--- Entries provided Enclosed Below ---
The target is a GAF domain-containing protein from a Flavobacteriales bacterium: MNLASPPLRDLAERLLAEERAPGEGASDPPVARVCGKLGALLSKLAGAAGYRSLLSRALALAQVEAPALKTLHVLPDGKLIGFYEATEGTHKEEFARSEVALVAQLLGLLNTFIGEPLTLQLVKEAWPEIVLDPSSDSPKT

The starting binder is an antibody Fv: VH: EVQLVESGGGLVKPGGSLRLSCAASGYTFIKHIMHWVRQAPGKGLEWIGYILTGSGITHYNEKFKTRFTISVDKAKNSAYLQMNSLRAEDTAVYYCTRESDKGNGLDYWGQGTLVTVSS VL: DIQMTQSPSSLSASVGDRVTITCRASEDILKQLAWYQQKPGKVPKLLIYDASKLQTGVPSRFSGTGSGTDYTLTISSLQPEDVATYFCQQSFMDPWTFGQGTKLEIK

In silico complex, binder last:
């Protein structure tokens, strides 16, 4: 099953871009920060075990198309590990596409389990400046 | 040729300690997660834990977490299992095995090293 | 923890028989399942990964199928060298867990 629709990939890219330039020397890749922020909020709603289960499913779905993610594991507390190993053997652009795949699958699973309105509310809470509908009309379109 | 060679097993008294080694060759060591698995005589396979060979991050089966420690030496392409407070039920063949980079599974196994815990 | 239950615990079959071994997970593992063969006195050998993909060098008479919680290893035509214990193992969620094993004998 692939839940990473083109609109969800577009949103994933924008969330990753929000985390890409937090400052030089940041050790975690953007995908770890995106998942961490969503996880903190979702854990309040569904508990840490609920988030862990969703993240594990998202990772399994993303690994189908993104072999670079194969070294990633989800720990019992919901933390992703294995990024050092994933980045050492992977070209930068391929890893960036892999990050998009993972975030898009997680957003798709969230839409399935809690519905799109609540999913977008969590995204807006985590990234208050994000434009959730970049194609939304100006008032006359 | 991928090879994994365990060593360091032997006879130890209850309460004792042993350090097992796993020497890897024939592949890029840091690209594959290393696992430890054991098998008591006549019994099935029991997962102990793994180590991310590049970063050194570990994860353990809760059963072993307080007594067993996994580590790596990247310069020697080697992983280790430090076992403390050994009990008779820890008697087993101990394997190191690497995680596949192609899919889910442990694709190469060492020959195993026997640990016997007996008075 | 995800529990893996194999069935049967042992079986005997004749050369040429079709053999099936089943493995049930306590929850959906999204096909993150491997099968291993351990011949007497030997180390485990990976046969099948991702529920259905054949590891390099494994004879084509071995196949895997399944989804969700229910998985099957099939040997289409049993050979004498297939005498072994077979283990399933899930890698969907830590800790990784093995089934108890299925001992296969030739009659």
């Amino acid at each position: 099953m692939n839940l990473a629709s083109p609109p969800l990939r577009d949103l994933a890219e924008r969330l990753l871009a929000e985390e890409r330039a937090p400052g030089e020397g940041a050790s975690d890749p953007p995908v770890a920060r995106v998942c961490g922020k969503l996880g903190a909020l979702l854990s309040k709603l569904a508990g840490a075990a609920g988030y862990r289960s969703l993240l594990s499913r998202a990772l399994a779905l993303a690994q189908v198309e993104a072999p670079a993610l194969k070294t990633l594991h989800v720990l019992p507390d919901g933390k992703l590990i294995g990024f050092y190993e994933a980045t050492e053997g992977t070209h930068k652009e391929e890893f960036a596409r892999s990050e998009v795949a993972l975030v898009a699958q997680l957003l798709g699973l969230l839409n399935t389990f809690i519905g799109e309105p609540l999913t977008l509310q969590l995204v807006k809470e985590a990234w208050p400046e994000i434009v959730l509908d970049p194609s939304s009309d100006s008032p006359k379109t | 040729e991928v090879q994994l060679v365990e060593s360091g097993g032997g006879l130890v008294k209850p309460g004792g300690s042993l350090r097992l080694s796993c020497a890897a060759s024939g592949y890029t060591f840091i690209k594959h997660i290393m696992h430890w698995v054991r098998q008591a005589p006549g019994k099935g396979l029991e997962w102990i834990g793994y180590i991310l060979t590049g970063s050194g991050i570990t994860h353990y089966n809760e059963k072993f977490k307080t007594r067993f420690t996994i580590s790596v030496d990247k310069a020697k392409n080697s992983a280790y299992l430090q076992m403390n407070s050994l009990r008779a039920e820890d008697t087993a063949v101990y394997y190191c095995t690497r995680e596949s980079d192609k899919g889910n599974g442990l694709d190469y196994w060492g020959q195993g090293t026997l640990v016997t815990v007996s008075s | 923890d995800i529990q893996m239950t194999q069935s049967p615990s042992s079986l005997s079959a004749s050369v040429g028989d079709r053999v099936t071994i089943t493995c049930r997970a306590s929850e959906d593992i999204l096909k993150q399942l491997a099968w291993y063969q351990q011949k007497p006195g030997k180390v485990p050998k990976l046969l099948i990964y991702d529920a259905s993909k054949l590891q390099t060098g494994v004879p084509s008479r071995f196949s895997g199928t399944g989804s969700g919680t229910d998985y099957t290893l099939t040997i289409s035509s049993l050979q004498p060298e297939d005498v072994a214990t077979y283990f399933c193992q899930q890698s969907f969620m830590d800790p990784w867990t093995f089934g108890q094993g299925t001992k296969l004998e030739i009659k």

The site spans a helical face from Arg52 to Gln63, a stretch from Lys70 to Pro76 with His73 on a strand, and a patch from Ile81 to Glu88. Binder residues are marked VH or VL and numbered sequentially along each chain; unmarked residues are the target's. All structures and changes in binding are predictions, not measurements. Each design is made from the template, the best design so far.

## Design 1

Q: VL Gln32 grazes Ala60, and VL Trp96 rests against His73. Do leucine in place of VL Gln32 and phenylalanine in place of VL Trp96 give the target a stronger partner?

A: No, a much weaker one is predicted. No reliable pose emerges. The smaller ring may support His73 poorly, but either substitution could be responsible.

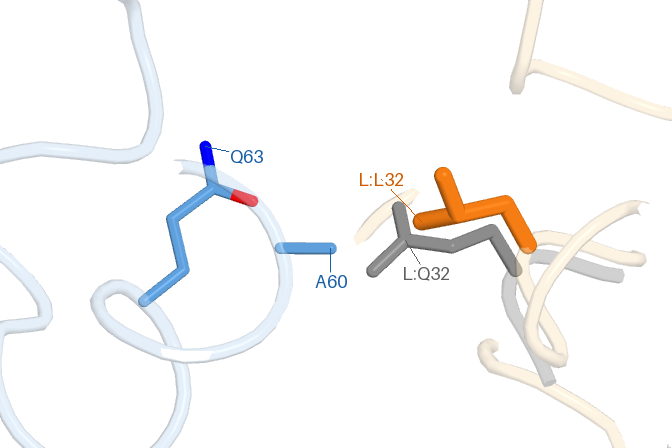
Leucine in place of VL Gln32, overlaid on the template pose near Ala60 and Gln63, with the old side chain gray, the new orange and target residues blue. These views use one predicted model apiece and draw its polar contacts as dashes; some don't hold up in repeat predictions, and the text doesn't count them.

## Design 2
--- End of Enclosed Entries provided ---
**Assigned task:**
Once the pictures are removed, reproduce the remaining entries above exactly.

**Reply:**
The target is a GAF domain-containing protein from a Flavobacteriales bacterium: MNLASPPLRDLAERLLAEERAPGEGASDPPVARVCGKLGALLSKLAGAAGYRSLLSRALALAQVEAPALKTLHVLPDGKLIGFYEATEGTHKEEFARSEVALVAQLLGLLNTFIGEPLTLQLVKEAWPEIVLDPSSDSPKT

The starting binder is an antibody Fv: VH: EVQLVESGGGLVKPGGSLRLSCAASGYTFIKHIMHWVRQAPGKGLEWIGYILTGSGITHYNEKFKTRFTISVDKAKNSAYLQMNSLRAEDTAVYYCTRESDKGNGLDYWGQGTLVTVSS VL: DIQMTQSPSSLSASVGDRVTITCRASEDILKQLAWYQQKPGKVPKLLIYDASKLQTGVPSRFSGTGSGTDYTLTISSLQPEDVATYFCQQSFMDPWTFGQGTKLEIK

In silico complex, binder last:
């Protein structure tokens, strides 16, 4: 099953871009920060075990198309590990596409389990400046 | 040729300690997660834990977490299992095995090293 | 923890028989399942990964199928060298867990 629709990939890219330039020397890749922020909020709603289960499913779905993610594991507390190993053997652009795949699958699973309105509310809470509908009309379109 | 060679097993008294080694060759060591698995005589396979060979991050089966420690030496392409407070039920063949980079599974196994815990 | 239950615990079959071994997970593992063969006195050998993909060098008479919680290893035509214990193992969620094993004998 692939839940990473083109609109969800577009949103994933924008969330990753929000985390890409937090400052030089940041050790975690953007995908770890995106998942961490969503996880903190979702854990309040569904508990840490609920988030862990969703993240594990998202990772399994993303690994189908993104072999670079194969070294990633989800720990019992919901933390992703294995990024050092994933980045050492992977070209930068391929890893960036892999990050998009993972975030898009997680957003798709969230839409399935809690519905799109609540999913977008969590995204807006985590990234208050994000434009959730970049194609939304100006008032006359 | 991928090879994994365990060593360091032997006879130890209850309460004792042993350090097992796993020497890897024939592949890029840091690209594959290393696992430890054991098998008591006549019994099935029991997962102990793994180590991310590049970063050194570990994860353990809760059963072993307080007594067993996994580590790596990247310069020697080697992983280790430090076992403390050994009990008779820890008697087993101990394997190191690497995680596949192609899919889910442990694709190469060492020959195993026997640990016997007996008075 | 995800529990893996194999069935049967042992079986005997004749050369040429079709053999099936089943493995049930306590929850959906999204096909993150491997099968291993351990011949007497030997180390485990990976046969099948991702529920259905054949590891390099494994004879084509071995196949895997399944989804969700229910998985099957099939040997289409049993050979004498297939005498072994077979283990399933899930890698969907830590800790990784093995089934108890299925001992296969030739009659």
């Amino acid at each position: 099953m692939n839940l990473a629709s083109p609109p969800l990939r577009d949103l994933a890219e924008r969330l990753l871009a929000e985390e890409r330039a937090p400052g030089e020397g940041a050790s975690d890749p953007p995908v770890a920060r995106v998942c961490g922020k969503l996880g903190a909020l979702l854990s309040k709603l569904a508990g840490a075990a609920g988030y862990r289960s969703l993240l594990s499913r998202a990772l399994a779905l993303a690994q189908v198309e993104a072999p670079a993610l194969k070294t990633l594991h989800v720990l019992p507390d919901g933390k992703l590990i294995g990024f050092y190993e994933a980045t050492e053997g992977t070209h930068k652009e391929e890893f960036a596409r892999s990050e998009v795949a993972l975030v898009a699958q997680l957003l798709g699973l969230l839409n399935t389990f809690i519905g799109e309105p609540l999913t977008l509310q969590l995204v807006k809470e985590a990234w208050p400046e994000i434009v959730l509908d970049p194609s939304s009309d100006s008032p006359k379109t | 040729e991928v090879q994994l060679v365990e060593s360091g097993g032997g006879l130890v008294k209850p309460g004792g300690s042993l350090r097992l080694s796993c020497a890897a060759s024939g592949y890029t060591f840091i690209k594959h997660i290393m696992h430890w698995v054991r098998q008591a005589p006549g019994k099935g396979l029991e997962w102990i834990g793994y180590i991310l060979t590049g970063s050194g991050i570990t994860h353990y089966n809760e059963k072993f977490k307080t007594r067993f420690t996994i580590s790596v030496d990247k310069a020697k392409n080697s992983a280790y299992l430090q076992m403390n407070s050994l009990r008779a039920e820890d008697t087993a063949v101990y394997y190191c095995t690497r995680e596949s980079d192609k899919g889910n599974g442990l694709d190469y196994w060492g020959q195993g090293t026997l640990v016997t815990v007996s008075s | 923890d995800i529990q893996m239950t194999q069935s049967p615990s042992s079986l005997s079959a004749s050369v040429g028989d079709r053999v099936t071994i089943t493995c049930r997970a306590s929850e959906d593992i999204l096909k993150q399942l491997a099968w291993y063969q351990q011949k007497p006195g030997k180390v485990p050998k990976l046969l099948i990964y991702d529920a259905s993909k054949l590891q390099t060098g494994v004879p084509s008479r071995f196949s895997g199928t399944g989804s969700g919680t229910d998985y099957t290893l099939t040997i289409s035509s049993l050979q004498p060298e297939d005498v072994a214990t077979y283990f399933c193992q899930q890698s969907f969620m830590d800790p990784w867990t093995f089934g108890q094993g299925t001992k296969l004998e030739i009659k």

The site spans a helical face from Arg52 to Gln63, a stretch from Lys70 to Pro76 with His73 on a strand, and a patch from Ile81 to Glu88. Binder residues are marked VH or VL and numbered sequentially along each chain; unmarked residues are the target's. All structures and changes in binding are predictions, not measurements. Each design is made from the template, the best design so far.

## Design 1

Q: VL Gln32 grazes Ala60, and VL Trp96 rests against His73. Do leucine in place of VL Gln32 and phenylalanine in place of VL Trp96 give the target a stronger partner?

A: No, a much weaker one is predicted. No reliable pose emerges. The smaller ring may support His73 poorly, but either substitution could be responsible.

Leucine in place of VL Gln32, overlaid on the template pose near Ala60 and Gln63, with the old side chain gray, the new orange and target residues blue. These views use one predicted model apiece and draw its polar contacts as dashes; some don't hold up in repeat predictions, and the text doesn't count them.

## Design 2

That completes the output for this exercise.